Et cet aspect des conclusions de la Cour Suprême va singulièrement compliquer les affaires du président sortant.
Si plus aucun obstacle juridique ne s'oppose à la réforme, ses principaux effets se déploieront dès 2014. A cette date, des millions d'Américains devront souscrire à une assurance-maladie obligatoire. Et non seulement la vente forcée est très mal vue aux Etats-Unis, pays où la responsabilité individuelle n'est pas un vain mot, mais les Américains se rendront très vite compte qu'ils ne sont pas assez pauvres pour bénéficier du système payé par la collectivité, et qu'un mécanisme acceptant n'importe quel client à un tarif unique au nom de la solidarité ne peut que s'effondrer sous son propre poids (la classe moyenne suisse fait l'expérience didactique de cet étranglement progressif depuis 1996 et la mise en place de la LAMal par la gauche.)

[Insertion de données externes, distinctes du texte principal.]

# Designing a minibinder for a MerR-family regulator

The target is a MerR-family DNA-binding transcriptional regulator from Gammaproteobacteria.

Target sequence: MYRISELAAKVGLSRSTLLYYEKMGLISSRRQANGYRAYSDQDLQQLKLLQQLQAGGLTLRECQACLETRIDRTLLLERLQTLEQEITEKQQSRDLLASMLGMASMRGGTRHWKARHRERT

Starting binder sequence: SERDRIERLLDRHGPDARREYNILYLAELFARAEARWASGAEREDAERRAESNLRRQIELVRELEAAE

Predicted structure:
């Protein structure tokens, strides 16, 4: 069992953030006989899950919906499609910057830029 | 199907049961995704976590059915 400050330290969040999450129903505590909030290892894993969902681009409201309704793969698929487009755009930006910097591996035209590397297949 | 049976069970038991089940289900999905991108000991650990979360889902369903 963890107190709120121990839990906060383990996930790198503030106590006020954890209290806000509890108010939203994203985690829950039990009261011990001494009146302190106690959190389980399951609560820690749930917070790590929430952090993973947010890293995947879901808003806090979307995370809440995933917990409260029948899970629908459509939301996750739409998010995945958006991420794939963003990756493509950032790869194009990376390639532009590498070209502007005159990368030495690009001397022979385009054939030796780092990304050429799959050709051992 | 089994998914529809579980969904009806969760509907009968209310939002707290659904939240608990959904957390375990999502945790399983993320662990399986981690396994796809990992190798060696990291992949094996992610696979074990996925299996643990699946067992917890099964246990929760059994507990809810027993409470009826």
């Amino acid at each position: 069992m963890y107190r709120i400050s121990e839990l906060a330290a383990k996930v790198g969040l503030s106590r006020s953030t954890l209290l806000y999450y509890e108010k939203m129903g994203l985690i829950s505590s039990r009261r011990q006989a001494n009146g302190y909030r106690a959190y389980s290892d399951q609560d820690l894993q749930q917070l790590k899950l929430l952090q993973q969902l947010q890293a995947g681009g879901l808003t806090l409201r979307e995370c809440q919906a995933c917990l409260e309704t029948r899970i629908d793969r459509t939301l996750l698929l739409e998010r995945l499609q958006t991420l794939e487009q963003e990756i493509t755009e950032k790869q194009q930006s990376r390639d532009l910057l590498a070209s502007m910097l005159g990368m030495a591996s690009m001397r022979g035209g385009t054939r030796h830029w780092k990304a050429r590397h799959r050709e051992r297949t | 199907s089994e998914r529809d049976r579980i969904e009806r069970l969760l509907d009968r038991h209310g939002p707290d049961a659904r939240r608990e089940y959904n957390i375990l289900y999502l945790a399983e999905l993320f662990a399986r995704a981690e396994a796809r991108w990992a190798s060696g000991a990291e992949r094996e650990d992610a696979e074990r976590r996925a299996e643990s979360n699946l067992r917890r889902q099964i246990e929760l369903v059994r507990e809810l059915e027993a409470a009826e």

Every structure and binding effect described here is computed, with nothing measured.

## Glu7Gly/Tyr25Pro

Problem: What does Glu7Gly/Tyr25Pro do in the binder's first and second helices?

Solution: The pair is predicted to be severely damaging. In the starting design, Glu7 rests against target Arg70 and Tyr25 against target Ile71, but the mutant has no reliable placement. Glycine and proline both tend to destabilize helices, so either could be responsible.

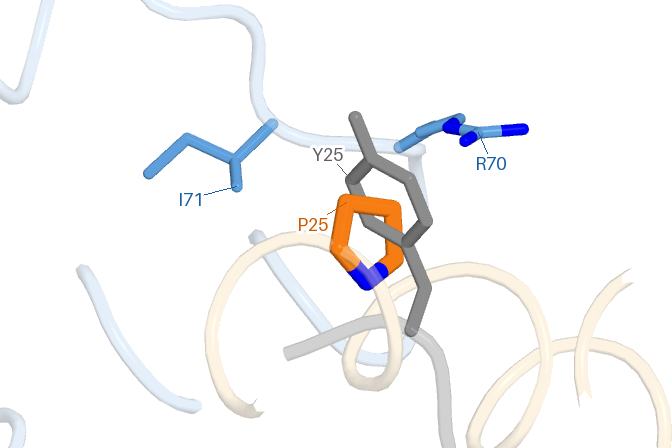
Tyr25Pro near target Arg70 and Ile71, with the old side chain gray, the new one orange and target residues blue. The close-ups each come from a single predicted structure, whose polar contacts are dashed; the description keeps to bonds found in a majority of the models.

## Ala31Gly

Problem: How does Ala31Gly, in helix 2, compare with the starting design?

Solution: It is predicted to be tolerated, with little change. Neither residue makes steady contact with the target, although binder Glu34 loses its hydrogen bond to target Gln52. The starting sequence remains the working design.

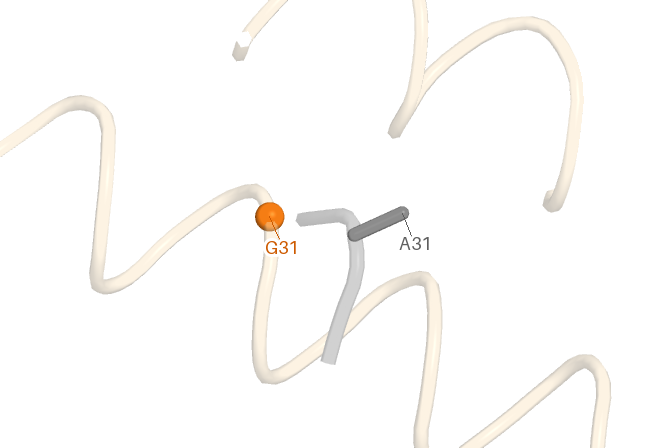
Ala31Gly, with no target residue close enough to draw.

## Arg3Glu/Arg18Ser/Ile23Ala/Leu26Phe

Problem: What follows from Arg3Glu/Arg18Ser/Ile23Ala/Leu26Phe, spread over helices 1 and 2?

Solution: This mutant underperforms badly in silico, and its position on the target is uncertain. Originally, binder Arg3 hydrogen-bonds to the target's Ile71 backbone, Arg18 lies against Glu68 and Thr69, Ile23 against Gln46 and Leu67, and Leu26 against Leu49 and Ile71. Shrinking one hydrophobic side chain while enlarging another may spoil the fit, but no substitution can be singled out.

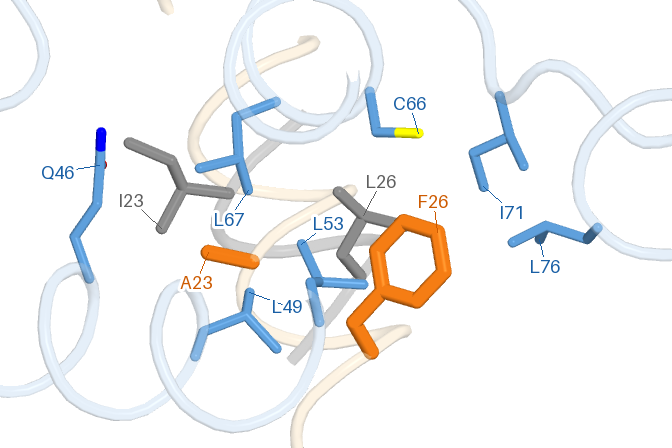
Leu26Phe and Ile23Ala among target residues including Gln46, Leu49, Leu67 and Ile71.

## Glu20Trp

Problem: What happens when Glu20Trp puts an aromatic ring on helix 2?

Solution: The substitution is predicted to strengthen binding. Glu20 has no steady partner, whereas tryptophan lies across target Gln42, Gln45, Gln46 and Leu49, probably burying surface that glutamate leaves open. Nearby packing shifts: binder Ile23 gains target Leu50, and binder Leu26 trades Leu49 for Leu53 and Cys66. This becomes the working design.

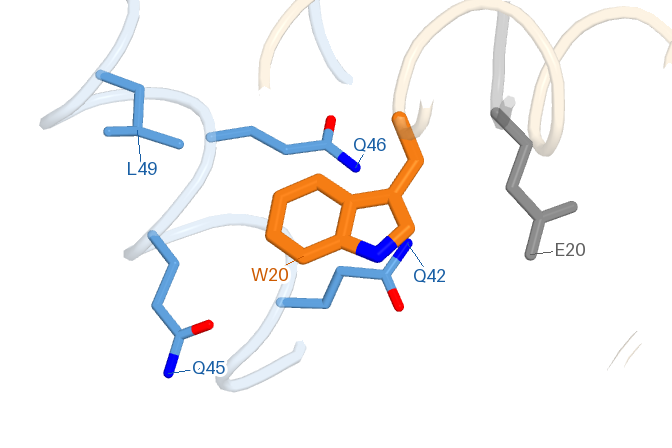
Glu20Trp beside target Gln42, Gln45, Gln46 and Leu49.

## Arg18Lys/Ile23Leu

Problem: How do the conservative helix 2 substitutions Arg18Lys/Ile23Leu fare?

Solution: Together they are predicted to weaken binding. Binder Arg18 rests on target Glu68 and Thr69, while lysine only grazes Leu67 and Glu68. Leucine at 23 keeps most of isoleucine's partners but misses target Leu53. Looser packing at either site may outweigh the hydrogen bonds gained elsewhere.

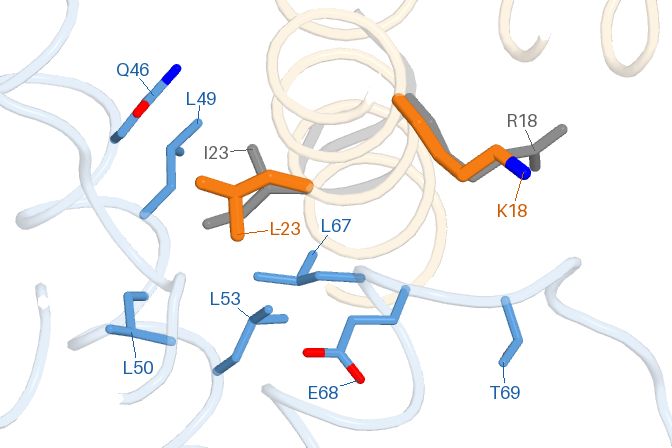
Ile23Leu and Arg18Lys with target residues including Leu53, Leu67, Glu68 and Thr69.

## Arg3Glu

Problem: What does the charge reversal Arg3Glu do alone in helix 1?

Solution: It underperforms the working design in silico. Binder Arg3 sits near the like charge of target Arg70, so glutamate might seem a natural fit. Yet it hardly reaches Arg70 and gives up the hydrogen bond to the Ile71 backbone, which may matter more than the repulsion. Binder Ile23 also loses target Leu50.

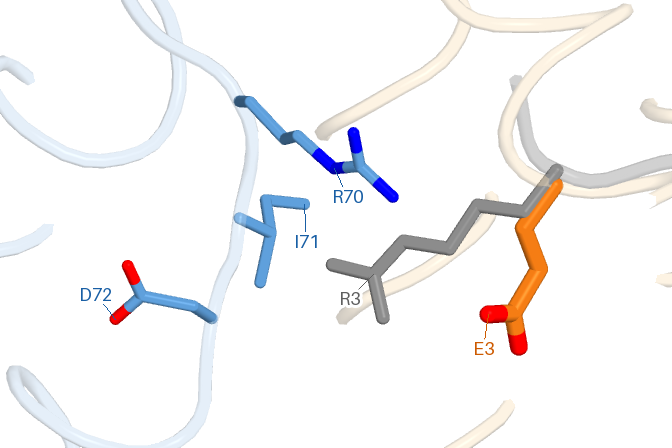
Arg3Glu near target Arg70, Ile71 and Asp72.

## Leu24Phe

Sans même parier sur l'évidente dérive financière du système, la pilule sera dure à avaler, et ce dès la première année. Selon les chiffres avancés par Le Figaro, le coût pour la couverture de 70% des frais médicaux serait estimé à 5'200 dollars par individu et par an, 14'100 dollars par famille. Dans un pays où les salariés sont habituellement couverts par le biais de leur employeur, ces primes frapperont de plein fouet les Américains au chômage - au moment même où celui-ci est historiquement élevé.
Pas sûr que ces gens-là auront très envie de glisser à nouveau un bulletin Obama dans les urnes en novembre.
Peut-être ne s'agit-il que de rhétorique de campagne, mais le fait est là: la réforme Obamacare a été électoralement désastreuse pour les Démocrates. Poussée au forceps dans les chambres du Congrès selon un clivage partisan, elle a mené le parti à la déroute dans les élections de mi-mandat jusque dans ses fiefs historiques.
Si Barack Obama a été porté au pouvoir en 2008 par une foule enthousiaste, ce n'était vraisemblablement pas à cause de ses projets de refonte de la couverture de santé. Des années après le début des travaux, Obamacare reste impopulaire auprès d'une majorité d'Américains. Le président sortant devra garder cela à l'esprit alors même que les principales mesures de son projet ne sont pas encore entrées en vigueur.